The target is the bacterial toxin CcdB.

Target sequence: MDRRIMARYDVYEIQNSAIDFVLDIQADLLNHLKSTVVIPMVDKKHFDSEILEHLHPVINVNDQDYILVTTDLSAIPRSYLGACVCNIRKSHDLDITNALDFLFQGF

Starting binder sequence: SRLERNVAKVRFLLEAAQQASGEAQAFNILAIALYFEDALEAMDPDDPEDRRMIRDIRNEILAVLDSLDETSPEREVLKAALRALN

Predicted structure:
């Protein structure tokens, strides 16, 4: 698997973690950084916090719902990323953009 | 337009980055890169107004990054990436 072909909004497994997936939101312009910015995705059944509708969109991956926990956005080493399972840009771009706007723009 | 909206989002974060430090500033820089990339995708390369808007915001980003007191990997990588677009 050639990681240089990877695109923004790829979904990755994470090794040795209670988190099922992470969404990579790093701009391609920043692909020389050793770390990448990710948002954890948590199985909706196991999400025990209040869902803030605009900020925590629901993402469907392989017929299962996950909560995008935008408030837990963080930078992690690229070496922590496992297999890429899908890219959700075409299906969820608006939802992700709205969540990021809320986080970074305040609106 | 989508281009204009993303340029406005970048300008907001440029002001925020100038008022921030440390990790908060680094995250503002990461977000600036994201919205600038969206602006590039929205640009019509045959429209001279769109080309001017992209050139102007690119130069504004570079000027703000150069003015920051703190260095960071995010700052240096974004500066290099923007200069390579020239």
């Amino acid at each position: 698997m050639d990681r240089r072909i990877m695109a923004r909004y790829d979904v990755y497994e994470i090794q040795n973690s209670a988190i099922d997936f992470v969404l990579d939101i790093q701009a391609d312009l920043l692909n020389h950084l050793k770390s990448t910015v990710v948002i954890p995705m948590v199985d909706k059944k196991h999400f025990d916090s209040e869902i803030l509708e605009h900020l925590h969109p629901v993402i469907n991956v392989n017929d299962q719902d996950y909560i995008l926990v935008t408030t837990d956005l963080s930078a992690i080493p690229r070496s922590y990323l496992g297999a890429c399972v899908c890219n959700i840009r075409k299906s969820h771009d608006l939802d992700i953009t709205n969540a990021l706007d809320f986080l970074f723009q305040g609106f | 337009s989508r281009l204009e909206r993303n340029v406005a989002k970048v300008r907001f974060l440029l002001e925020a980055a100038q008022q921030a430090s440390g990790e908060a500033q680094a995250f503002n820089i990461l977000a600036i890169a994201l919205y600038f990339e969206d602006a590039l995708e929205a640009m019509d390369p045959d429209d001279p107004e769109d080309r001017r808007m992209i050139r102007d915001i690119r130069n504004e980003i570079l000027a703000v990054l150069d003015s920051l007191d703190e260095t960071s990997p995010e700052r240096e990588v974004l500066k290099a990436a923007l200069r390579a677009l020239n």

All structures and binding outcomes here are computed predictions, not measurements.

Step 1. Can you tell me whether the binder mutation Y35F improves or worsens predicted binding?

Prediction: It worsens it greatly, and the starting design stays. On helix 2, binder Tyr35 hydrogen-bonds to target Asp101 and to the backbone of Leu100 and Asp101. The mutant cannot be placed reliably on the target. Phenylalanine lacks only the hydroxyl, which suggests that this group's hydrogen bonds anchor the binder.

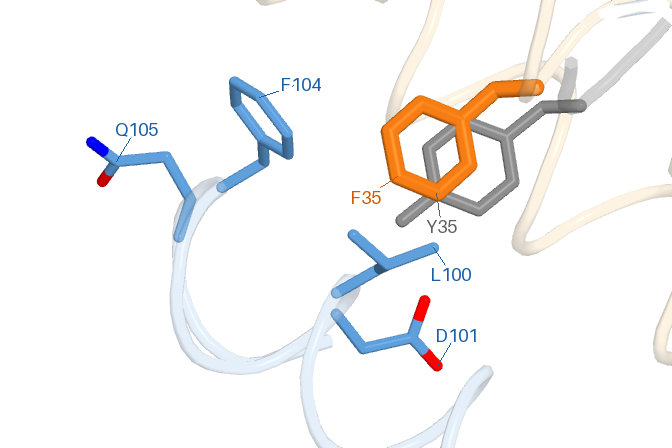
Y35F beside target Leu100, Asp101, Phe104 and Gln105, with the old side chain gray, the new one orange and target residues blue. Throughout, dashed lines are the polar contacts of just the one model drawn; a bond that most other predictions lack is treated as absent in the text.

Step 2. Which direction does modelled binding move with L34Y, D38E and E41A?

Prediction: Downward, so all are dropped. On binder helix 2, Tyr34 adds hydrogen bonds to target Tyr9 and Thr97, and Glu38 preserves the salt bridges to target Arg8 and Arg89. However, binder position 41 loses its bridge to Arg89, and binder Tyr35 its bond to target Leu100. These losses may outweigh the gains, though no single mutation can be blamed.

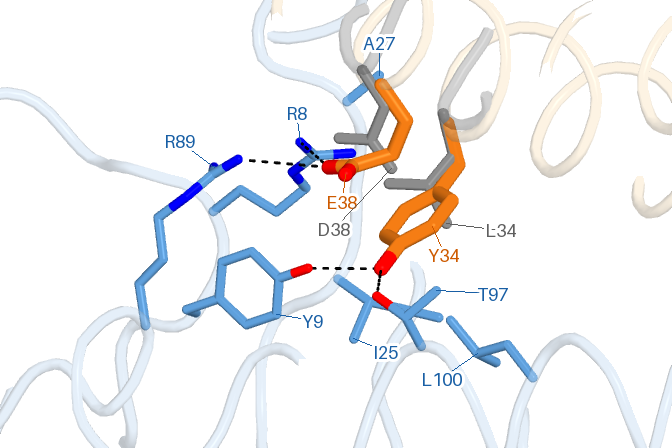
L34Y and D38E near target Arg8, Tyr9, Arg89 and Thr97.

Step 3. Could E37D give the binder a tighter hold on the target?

------

Could the data above be reproduced exactly, with the pictures left out?

The target is the bacterial toxin CcdB.

Target sequence: MDRRIMARYDVYEIQNSAIDFVLDIQADLLNHLKSTVVIPMVDKKHFDSEILEHLHPVINVNDQDYILVTTDLSAIPRSYLGACVCNIRKSHDLDITNALDFLFQGF

Starting binder sequence: SRLERNVAKVRFLLEAAQQASGEAQAFNILAIALYFEDALEAMDPDDPEDRRMIRDIRNEILAVLDSLDETSPEREVLKAALRALN

Predicted structure:
């Protein structure tokens, strides 16, 4: 698997973690950084916090719902990323953009 | 337009980055890169107004990054990436 072909909004497994997936939101312009910015995705059944509708969109991956926990956005080493399972840009771009706007723009 | 909206989002974060430090500033820089990339995708390369808007915001980003007191990997990588677009 050639990681240089990877695109923004790829979904990755994470090794040795209670988190099922992470969404990579790093701009391609920043692909020389050793770390990448990710948002954890948590199985909706196991999400025990209040869902803030605009900020925590629901993402469907392989017929299962996950909560995008935008408030837990963080930078992690690229070496922590496992297999890429899908890219959700075409299906969820608006939802992700709205969540990021809320986080970074305040609106 | 989508281009204009993303340029406005970048300008907001440029002001925020100038008022921030440390990790908060680094995250503002990461977000600036994201919205600038969206602006590039929205640009019509045959429209001279769109080309001017992209050139102007690119130069504004570079000027703000150069003015920051703190260095960071995010700052240096974004500066290099923007200069390579020239």
């Amino acid at each position: 698997m050639d990681r240089r072909i990877m695109a923004r909004y790829d979904v990755y497994e994470i090794q040795n973690s209670a988190i099922d997936f992470v969404l990579d939101i790093q701009a391609d312009l920043l692909n020389h950084l050793k770390s990448t910015v990710v948002i954890p995705m948590v199985d909706k059944k196991h999400f025990d916090s209040e869902i803030l509708e605009h900020l925590h969109p629901v993402i469907n991956v392989n017929d299962q719902d996950y909560i995008l926990v935008t408030t837990d956005l963080s930078a992690i080493p690229r070496s922590y990323l496992g297999a890429c399972v899908c890219n959700i840009r075409k299906s969820h771009d608006l939802d992700i953009t709205n969540a990021l706007d809320f986080l970074f723009q305040g609106f | 337009s989508r281009l204009e909206r993303n340029v406005a989002k970048v300008r907001f974060l440029l002001e925020a980055a100038q008022q921030a430090s440390g990790e908060a500033q680094a995250f503002n820089i990461l977000a600036i890169a994201l919205y600038f990339e969206d602006a590039l995708e929205a640009m019509d390369p045959d429209d001279p107004e769109d080309r001017r808007m992209i050139r102007d915001i690119r130069n504004e980003i570079l000027a703000v990054l150069d003015s920051l007191d703190e260095t960071s990997p995010e700052r240096e990588v974004l500066k290099a990436a923007l200069r390579a677009l020239n």

All structures and binding outcomes here are computed predictions, not measurements.

Step 1. Can you tell me whether the binder mutation Y35F improves or worsens predicted binding?

Prediction: It worsens it greatly, and the starting design stays. On helix 2, binder Tyr35 hydrogen-bonds to target Asp101 and to the backbone of Leu100 and Asp101. The mutant cannot be placed reliably on the target. Phenylalanine lacks only the hydroxyl, which suggests that this group's hydrogen bonds anchor the binder.

Y35F beside target Leu100, Asp101, Phe104 and Gln105, with the old side chain gray, the new one orange and target residues blue. Throughout, dashed lines are the polar contacts of just the one model drawn; a bond that most other predictions lack is treated as absent in the text.

Step 2. Which direction does modelled binding move with L34Y, D38E and E41A?

Prediction: Downward, so all are dropped. On binder helix 2, Tyr34 adds hydrogen bonds to target Tyr9 and Thr97, and Glu38 preserves the salt bridges to target Arg8 and Arg89. However, binder position 41 loses its bridge to Arg89, and binder Tyr35 its bond to target Leu100. These losses may outweigh the gains, though no single mutation can be blamed.

L34Y and D38E near target Arg8, Tyr9, Arg89 and Thr97.

Step 3. Could E37D give the binder a tighter hold on the target?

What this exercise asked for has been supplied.